Data entries

────────────────────────────────────────

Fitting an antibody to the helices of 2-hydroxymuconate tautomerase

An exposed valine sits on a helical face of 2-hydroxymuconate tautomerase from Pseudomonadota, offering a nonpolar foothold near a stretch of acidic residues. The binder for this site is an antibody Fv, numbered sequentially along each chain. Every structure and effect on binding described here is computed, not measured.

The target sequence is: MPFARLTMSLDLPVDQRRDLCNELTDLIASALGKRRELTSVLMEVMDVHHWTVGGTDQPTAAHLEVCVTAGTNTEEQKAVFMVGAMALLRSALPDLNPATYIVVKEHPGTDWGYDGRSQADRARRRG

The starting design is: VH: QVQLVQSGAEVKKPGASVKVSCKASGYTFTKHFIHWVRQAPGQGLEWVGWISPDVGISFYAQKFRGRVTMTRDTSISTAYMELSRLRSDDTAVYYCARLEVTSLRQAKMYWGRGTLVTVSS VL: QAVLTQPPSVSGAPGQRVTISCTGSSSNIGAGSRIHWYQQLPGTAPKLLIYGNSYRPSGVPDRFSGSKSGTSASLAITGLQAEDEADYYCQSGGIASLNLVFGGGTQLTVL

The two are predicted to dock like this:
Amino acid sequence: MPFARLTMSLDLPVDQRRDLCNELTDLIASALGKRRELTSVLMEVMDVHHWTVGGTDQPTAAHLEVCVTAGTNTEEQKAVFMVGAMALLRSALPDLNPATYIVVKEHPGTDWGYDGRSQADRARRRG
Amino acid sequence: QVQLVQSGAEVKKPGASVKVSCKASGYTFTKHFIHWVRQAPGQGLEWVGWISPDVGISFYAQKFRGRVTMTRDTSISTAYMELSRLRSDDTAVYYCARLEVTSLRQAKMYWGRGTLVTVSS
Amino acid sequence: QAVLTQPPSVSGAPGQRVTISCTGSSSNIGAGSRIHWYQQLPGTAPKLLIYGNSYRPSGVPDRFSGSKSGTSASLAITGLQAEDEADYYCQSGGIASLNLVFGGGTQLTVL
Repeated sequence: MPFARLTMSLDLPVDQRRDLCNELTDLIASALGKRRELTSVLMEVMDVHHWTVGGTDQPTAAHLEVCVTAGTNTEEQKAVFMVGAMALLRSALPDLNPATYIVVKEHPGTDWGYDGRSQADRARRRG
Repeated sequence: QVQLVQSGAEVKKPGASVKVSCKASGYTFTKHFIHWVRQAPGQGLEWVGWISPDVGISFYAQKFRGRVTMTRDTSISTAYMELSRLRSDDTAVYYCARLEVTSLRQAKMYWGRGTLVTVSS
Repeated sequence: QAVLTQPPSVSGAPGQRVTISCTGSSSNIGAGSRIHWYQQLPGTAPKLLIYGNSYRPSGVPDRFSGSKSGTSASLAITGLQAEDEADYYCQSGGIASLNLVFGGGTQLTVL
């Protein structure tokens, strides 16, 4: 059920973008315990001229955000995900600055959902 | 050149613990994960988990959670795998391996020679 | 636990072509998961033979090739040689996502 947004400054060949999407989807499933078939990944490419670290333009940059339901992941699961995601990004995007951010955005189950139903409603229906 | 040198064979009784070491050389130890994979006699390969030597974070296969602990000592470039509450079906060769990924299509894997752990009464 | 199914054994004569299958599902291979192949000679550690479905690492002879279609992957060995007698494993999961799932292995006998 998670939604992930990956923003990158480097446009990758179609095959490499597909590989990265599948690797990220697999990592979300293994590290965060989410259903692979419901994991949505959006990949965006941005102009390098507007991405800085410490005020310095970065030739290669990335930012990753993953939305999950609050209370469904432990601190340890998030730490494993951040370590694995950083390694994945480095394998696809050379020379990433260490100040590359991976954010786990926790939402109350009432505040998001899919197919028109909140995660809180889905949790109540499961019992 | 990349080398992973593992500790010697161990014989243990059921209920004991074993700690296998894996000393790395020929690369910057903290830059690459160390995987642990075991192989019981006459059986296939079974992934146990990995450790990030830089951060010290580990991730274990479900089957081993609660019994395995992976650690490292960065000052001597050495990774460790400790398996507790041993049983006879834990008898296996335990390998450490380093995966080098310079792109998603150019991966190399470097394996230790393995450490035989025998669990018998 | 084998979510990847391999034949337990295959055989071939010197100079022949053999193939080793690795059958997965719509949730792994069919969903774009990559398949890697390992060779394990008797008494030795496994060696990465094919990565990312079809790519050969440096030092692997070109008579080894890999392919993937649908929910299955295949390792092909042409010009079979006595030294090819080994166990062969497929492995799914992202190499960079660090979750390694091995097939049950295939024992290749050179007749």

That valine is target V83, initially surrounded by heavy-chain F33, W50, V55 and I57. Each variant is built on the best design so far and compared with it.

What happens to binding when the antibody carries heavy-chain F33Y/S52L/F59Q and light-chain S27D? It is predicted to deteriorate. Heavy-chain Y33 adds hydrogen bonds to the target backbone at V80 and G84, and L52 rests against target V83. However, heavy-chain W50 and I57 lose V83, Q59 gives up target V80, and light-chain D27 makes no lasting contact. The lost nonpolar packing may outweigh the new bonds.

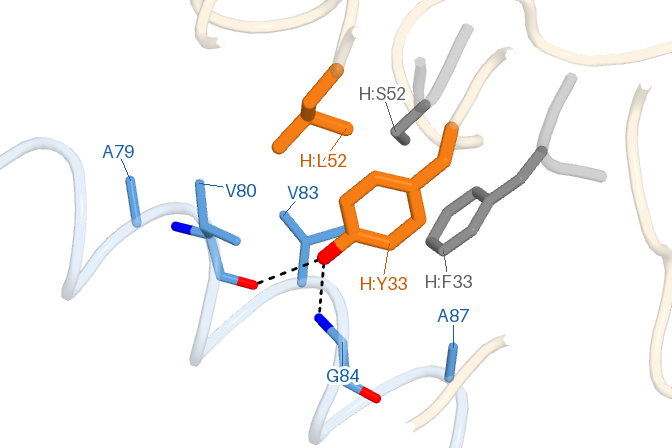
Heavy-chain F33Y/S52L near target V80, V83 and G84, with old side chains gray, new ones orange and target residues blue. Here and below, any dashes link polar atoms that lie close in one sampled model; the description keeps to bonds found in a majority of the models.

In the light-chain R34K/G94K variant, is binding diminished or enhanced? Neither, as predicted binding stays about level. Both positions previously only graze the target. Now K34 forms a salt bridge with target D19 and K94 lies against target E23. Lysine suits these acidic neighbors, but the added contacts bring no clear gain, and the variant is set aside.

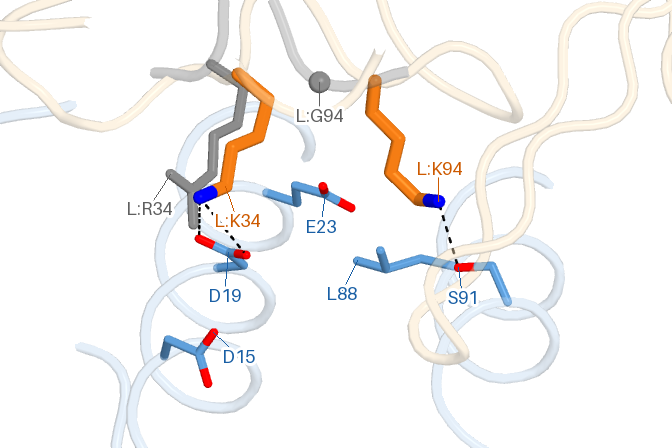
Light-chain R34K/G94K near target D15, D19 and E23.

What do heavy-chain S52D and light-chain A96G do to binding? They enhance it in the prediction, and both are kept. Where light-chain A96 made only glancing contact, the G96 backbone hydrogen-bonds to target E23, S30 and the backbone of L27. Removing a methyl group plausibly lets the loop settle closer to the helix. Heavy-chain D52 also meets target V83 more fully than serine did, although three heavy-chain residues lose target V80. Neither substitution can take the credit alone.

────────────────────────────────────────

- **PROBLEM REQUIREMENTS**:
Quote exactly, and only, the lines from the line containing "Heavy-chain F33Y/S52L near" through the final line of the records above, both included, omitting any pictures.

- **REPLY TO THE TASK**:
Heavy-chain F33Y/S52L near target V80, V83 and G84, with old side chains gray, new ones orange and target residues blue. Here and below, any dashes link polar atoms that lie close in one sampled model; the description keeps to bonds found in a majority of the models.

In the light-chain R34K/G94K variant, is binding diminished or enhanced? Neither, as predicted binding stays about level. Both positions previously only graze the target. Now K34 forms a salt bridge with target D19 and K94 lies against target E23. Lysine suits these acidic neighbors, but the added contacts bring no clear gain, and the variant is set aside.

Light-chain R34K/G94K near target D15, D19 and E23.

What do heavy-chain S52D and light-chain A96G do to binding? They enhance it in the prediction, and both are kept. Where light-chain A96 made only glancing contact, the G96 backbone hydrogen-bonds to target E23, S30 and the backbone of L27. Removing a methyl group plausibly lets the loop settle closer to the helix. Heavy-chain D52 also meets target V83 more fully than serine did, although three heavy-chain residues lose target V80. Neither substitution can take the credit alone.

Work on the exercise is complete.